Zur gleichen Zeit wurde ein zweites Unternehmen gegründet: Heiscreen NKY. Es soll den Bluttest auf den chinesischen Markt bringen. Anteile hält neben der TTH und den beiden Medizinern die chinesische Chemie- und Pharmafirma NKY Medical Holdings. Die Chinesen wollen hohe Summen in den Test investieren.
Vermeintlicher Meilenstein gegen Brustkrebs wird zum Skandal
tagesthemen 22:15 Uhr, 07.05.2019, S. Deliga/J. Henninger, SWR
"Durch wirtschaftliche Interessen korrumpiert"
Transfergesellschaften, mit denen Erfindungen vermarktet werden, sind üblich in der Welt der Wissenschaft. Wolfgang Wodarg von Transparency International sieht das kritisch: "Aufgabe der Wissenschaft ist es, nach Wahrheit zu suchen. Dieses Ziel wird durch wirtschaftliche Interessen korrumpiert." Dadurch verspiele die Wissenschaft das in sie gesetzte Vertrauen. So werde ein Professor daran gemessen, wieviel Drittmittel er aus der Industrie an Land ziehe.
"Der Staat fordert die Universitäten geradezu auf zur Prostitution", so Wodarg. Universitäten, die von der Bundesregierung als Leuchtturmprojekte gefördert würden, zeichneten sich dadurch aus, "dass sie sich gut vermarkten können und besonders viel privates Kapital an Land ziehen", sagt Wodarg. "Das wird belohnt. Aber es wird nicht belohnt, ob sie nach Wahrheit suchen. Das ist aber ihre Aufgabe."
Forderung nach unabhängiger Forschung
Wodarg fordert eine klare Trennung der Interessen: Alles müsse dokumentiert und genehmigt werden. Professoren sollten unabhängig forschen und nicht über Geldgeber entscheiden. Auch dürften sie keine Anteile an Firmen haben, die ihre eigenen Forschungsergebnisse vermarkten. "Wir brauchen eine unabhängige staatliche Stelle an den Universitäten, die das kontrolliert - und zwar transparent."

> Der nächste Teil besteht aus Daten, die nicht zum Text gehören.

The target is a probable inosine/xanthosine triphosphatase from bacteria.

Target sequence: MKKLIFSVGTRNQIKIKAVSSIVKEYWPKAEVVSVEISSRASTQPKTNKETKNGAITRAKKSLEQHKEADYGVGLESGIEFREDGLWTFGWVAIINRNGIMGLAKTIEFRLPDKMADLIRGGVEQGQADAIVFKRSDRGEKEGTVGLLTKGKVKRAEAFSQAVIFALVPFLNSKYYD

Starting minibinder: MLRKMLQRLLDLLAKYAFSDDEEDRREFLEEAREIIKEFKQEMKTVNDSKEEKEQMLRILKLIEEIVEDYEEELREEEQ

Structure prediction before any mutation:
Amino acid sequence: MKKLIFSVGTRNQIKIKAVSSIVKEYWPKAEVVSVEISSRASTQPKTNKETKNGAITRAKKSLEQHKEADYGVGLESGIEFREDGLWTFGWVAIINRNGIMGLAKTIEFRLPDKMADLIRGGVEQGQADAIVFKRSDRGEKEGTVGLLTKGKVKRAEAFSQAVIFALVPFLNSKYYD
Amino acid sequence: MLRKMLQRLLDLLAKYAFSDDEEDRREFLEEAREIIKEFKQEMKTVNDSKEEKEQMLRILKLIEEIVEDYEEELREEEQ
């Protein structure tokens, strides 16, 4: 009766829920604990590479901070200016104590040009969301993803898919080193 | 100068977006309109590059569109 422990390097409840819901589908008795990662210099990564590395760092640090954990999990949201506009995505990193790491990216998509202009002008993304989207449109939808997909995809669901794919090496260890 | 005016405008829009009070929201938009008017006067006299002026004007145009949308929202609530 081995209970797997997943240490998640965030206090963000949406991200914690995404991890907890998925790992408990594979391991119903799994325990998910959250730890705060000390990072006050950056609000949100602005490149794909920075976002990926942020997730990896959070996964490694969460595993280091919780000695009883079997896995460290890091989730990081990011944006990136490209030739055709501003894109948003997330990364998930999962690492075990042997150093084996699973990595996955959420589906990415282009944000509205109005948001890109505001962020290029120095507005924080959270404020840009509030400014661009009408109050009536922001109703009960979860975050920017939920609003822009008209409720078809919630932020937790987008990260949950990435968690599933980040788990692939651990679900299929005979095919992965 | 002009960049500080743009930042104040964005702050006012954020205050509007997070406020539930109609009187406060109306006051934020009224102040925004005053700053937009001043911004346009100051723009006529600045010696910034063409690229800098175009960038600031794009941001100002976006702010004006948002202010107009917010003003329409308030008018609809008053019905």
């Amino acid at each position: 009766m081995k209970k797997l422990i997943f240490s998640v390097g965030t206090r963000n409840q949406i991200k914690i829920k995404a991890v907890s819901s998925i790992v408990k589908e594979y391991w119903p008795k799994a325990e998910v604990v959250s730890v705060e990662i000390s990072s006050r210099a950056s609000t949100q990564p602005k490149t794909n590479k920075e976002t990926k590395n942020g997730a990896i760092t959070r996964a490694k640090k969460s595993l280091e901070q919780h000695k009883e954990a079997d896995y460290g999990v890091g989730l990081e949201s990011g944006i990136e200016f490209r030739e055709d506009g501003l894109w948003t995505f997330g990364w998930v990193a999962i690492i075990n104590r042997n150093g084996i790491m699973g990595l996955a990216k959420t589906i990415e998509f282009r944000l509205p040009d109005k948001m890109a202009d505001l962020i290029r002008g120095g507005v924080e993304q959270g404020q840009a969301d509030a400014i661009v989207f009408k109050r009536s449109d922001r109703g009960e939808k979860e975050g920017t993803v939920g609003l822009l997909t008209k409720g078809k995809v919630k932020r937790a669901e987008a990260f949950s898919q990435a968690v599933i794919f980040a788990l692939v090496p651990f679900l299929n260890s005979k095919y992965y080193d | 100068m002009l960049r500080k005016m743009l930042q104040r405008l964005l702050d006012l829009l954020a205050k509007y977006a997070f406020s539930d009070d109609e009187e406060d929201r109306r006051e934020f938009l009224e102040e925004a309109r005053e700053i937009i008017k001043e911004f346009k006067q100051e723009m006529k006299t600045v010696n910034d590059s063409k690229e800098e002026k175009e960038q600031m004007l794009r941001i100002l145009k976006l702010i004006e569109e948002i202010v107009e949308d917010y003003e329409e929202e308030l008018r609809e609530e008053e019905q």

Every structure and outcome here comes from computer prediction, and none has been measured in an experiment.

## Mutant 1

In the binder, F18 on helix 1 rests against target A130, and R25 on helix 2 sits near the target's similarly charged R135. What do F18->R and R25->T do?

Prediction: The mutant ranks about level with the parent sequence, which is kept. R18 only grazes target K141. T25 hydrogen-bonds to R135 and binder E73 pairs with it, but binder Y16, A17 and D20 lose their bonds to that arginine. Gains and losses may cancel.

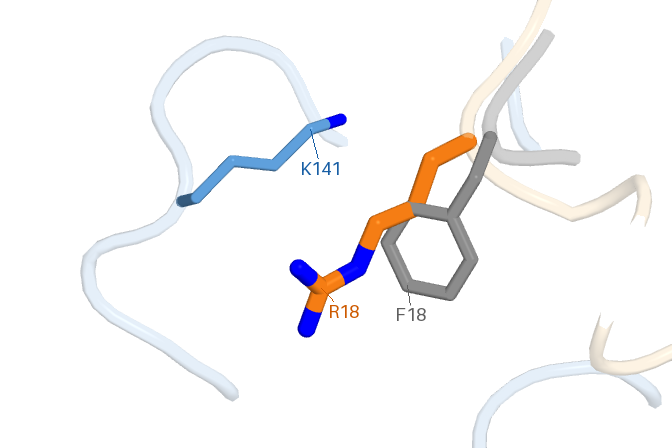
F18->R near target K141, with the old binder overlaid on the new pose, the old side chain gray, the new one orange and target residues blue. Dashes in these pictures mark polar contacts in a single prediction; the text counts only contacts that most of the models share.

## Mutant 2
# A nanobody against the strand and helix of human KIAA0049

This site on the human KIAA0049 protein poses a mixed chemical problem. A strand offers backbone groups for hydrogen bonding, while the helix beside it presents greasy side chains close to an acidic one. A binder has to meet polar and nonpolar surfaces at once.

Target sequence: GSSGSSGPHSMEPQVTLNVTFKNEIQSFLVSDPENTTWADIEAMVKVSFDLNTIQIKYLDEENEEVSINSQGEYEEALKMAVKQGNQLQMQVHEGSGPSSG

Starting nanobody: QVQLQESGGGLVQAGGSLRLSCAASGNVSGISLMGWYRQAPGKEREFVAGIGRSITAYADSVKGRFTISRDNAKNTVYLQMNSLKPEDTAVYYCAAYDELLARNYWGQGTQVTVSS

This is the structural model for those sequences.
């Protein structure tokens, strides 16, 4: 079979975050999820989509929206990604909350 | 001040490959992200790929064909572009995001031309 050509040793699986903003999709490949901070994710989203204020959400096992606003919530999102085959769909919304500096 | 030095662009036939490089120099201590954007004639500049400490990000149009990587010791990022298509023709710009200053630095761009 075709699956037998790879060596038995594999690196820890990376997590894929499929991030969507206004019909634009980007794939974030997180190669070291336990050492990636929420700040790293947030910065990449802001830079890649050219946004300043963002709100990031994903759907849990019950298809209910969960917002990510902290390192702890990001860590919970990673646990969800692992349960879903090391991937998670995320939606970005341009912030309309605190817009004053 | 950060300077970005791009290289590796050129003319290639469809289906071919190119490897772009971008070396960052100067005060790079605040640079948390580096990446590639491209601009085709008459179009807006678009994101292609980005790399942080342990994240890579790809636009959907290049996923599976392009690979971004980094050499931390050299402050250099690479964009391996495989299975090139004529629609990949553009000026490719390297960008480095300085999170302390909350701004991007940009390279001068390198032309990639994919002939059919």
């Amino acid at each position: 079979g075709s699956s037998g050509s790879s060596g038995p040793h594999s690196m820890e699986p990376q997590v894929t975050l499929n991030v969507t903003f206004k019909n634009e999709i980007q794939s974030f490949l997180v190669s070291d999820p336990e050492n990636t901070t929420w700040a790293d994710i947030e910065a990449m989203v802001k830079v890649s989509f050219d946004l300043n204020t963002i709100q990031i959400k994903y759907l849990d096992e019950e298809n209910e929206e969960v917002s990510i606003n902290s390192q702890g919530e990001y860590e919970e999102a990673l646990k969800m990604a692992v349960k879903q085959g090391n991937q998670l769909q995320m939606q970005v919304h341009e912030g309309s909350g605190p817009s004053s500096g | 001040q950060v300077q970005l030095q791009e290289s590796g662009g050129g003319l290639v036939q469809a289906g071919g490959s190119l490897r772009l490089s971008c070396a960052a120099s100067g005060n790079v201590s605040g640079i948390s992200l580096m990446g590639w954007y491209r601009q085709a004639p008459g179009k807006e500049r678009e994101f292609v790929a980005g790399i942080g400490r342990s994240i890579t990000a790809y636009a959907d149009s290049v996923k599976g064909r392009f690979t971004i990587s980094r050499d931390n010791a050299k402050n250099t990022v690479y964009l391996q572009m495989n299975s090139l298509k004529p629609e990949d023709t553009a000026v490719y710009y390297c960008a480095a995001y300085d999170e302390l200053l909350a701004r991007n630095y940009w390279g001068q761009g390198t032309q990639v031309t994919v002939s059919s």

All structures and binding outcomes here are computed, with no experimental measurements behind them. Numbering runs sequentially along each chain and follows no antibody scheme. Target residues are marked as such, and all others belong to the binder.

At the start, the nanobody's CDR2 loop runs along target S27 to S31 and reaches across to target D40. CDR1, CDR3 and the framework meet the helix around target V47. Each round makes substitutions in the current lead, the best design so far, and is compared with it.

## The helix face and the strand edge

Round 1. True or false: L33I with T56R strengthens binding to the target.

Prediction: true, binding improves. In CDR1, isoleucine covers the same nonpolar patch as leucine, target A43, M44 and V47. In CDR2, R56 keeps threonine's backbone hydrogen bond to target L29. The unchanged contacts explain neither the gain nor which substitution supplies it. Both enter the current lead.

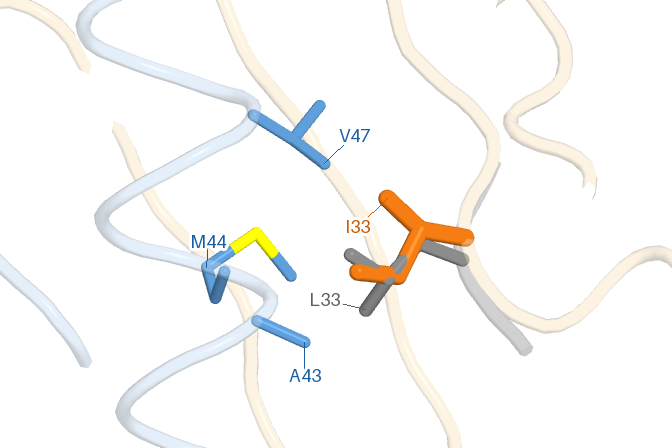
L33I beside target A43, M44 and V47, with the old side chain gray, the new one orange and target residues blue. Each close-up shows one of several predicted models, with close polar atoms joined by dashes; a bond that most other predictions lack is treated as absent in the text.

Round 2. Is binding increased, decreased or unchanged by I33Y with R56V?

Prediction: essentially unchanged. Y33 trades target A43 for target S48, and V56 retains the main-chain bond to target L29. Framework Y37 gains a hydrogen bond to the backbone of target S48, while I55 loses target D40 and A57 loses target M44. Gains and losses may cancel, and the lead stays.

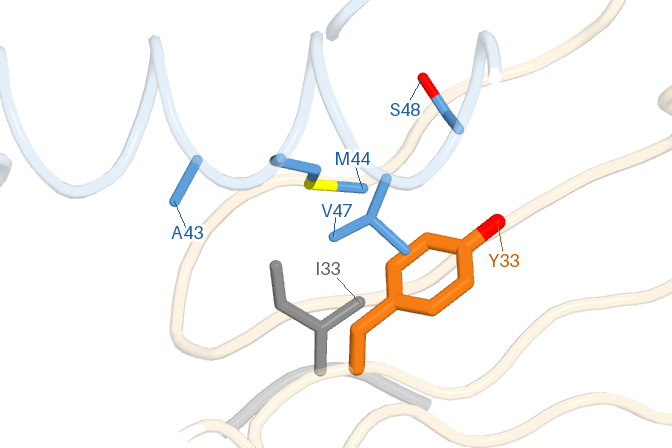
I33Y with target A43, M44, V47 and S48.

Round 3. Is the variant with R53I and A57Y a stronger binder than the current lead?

Bevor in Heidelberg Heiscreen entstand, hat am Uniklinikum eigentlich eine Chinesin am Bluttest geforscht: Rongxi Yang. Sie wurde vom Bundeswirtschaftsministerium gefördert, um ein Start-up zu gründen und ihre Forschung zu vermarkten. Sie war es, die die Kontakte zu der chinesischen Firma NKY knüpfte. Bei den Verhandlungen mit den Investoren hatte es Zerwürfnisse zwischen Yang und der TTH gegeben. Yangs Vertrag wurde aufgelöst. Damit war sie raus. Als Geschäftsführer wollte sie zuvor den erfahrenen Start-up-Gründer Andreas Schmidt beteiligen.
"Forschung muss Menschen zugutekommen"
Schmidt ist Biotech-Gründer, lebt in Singapur und Köln. Als Unternehmer sieht Schmidt Gründungen naturgemäß positiv. "Die Forschung muss auch den Menschen zugutekommen. Dafür brauchen wir die Wirtschaft, die die Erfindungen auf den Markt bringt." Auch er sagt: Klare Spielregeln und Transparenz seien bei Gründungen in der Wissenschaft essentiell. Das ist an deutschen Universitäten seiner Ansicht nach auch gegeben. Heidelberg sei ein Einzelfall. Dort habe es an Erfahrung gefehlt.
"Was schwierig ist: Wenn bei einer Gründung Angehörige der Uni gleichzeitig auch aktive Geschäftsführer des Unternehmens sind. Das muss getrennt sein. Diese Schnittmenge war komisch vermengt in Heidelberg. Das habe ich auch so noch nirgends gesehen", so Schmidt. Sohn war von 2017 bis Februar 2019 gleichzeitig Professor, Geschäftsführer und Anteilseigner der Heiscreen GmbH, die den Bluttest auf den Markt bringen wollte.
Auch einer der Geschäftsführer der TTH, gleichzeitig am Uniklinikum für Recht und Drittmittelmanagement verantwortlich, war als Angehöriger des Uniklinikums ebenfalls Geschäftsführer von Heiscreen bis zum 15. Juni 2018. Er wurde mittlerweile freigestellt.